**Instructions for the task**
If a line in the listing below has the string "acid", copy it out.
=-=-=
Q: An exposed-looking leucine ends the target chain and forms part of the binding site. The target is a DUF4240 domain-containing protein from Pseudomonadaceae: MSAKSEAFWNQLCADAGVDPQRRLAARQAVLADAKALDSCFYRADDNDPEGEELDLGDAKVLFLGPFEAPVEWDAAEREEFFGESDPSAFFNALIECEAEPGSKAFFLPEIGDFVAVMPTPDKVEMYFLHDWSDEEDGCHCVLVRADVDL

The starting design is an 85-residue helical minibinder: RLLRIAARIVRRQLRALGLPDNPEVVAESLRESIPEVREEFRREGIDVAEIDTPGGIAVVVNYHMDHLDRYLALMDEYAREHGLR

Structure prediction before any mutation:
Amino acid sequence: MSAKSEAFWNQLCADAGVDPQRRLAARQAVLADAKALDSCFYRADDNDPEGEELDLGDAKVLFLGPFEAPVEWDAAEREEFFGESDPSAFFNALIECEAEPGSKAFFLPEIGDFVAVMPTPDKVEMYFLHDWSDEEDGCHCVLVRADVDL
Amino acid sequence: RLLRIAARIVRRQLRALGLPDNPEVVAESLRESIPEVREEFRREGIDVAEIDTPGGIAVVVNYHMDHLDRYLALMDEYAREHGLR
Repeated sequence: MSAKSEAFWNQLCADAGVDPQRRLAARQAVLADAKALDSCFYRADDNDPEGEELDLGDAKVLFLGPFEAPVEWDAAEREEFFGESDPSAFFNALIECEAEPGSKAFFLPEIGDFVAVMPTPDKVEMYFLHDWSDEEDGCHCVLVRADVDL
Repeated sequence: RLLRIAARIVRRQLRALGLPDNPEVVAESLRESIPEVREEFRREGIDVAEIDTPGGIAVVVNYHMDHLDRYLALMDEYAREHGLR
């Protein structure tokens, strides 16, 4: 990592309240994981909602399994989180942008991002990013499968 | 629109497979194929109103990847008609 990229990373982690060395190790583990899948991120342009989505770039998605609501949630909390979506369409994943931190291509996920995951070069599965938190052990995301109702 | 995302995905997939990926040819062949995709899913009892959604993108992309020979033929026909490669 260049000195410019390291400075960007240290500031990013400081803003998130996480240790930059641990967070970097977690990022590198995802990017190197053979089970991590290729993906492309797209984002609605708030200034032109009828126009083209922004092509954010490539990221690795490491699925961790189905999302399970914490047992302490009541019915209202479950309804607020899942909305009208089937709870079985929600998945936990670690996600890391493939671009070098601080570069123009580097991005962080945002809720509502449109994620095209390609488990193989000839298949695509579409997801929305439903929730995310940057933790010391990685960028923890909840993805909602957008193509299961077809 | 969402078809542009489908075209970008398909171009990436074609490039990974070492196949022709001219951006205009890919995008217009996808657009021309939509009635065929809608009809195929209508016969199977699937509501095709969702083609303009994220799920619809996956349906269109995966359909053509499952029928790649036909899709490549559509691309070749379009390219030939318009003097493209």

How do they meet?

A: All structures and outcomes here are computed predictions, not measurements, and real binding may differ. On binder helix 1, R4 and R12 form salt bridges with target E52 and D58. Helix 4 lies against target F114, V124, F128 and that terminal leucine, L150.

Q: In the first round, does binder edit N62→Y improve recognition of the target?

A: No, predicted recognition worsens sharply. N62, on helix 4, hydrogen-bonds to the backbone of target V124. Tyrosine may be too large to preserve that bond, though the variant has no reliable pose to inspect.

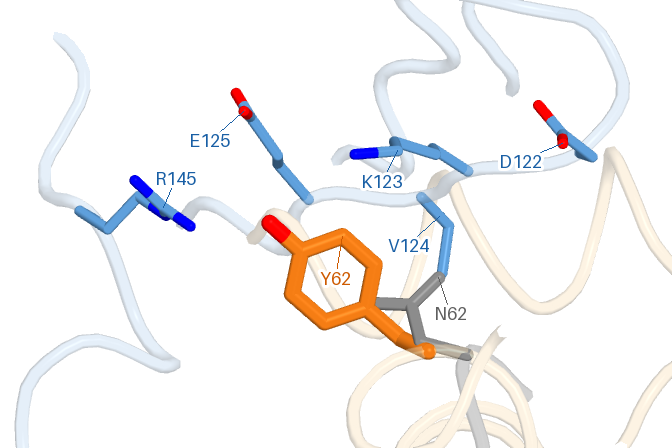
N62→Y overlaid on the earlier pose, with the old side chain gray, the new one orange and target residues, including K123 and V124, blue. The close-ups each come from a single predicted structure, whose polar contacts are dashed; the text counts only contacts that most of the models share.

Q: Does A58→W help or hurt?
=-=-=
**Written answer**
Amino acid sequence: MSAKSEAFWNQLCADAGVDPQRRLAARQAVLADAKALDSCFYRADDNDPEGEELDLGDAKVLFLGPFEAPVEWDAAEREEFFGESDPSAFFNALIECEAEPGSKAFFLPEIGDFVAVMPTPDKVEMYFLHDWSDEEDGCHCVLVRADVDL
Amino acid sequence: RLLRIAARIVRRQLRALGLPDNPEVVAESLRESIPEVREEFRREGIDVAEIDTPGGIAVVVNYHMDHLDRYLALMDEYAREHGLR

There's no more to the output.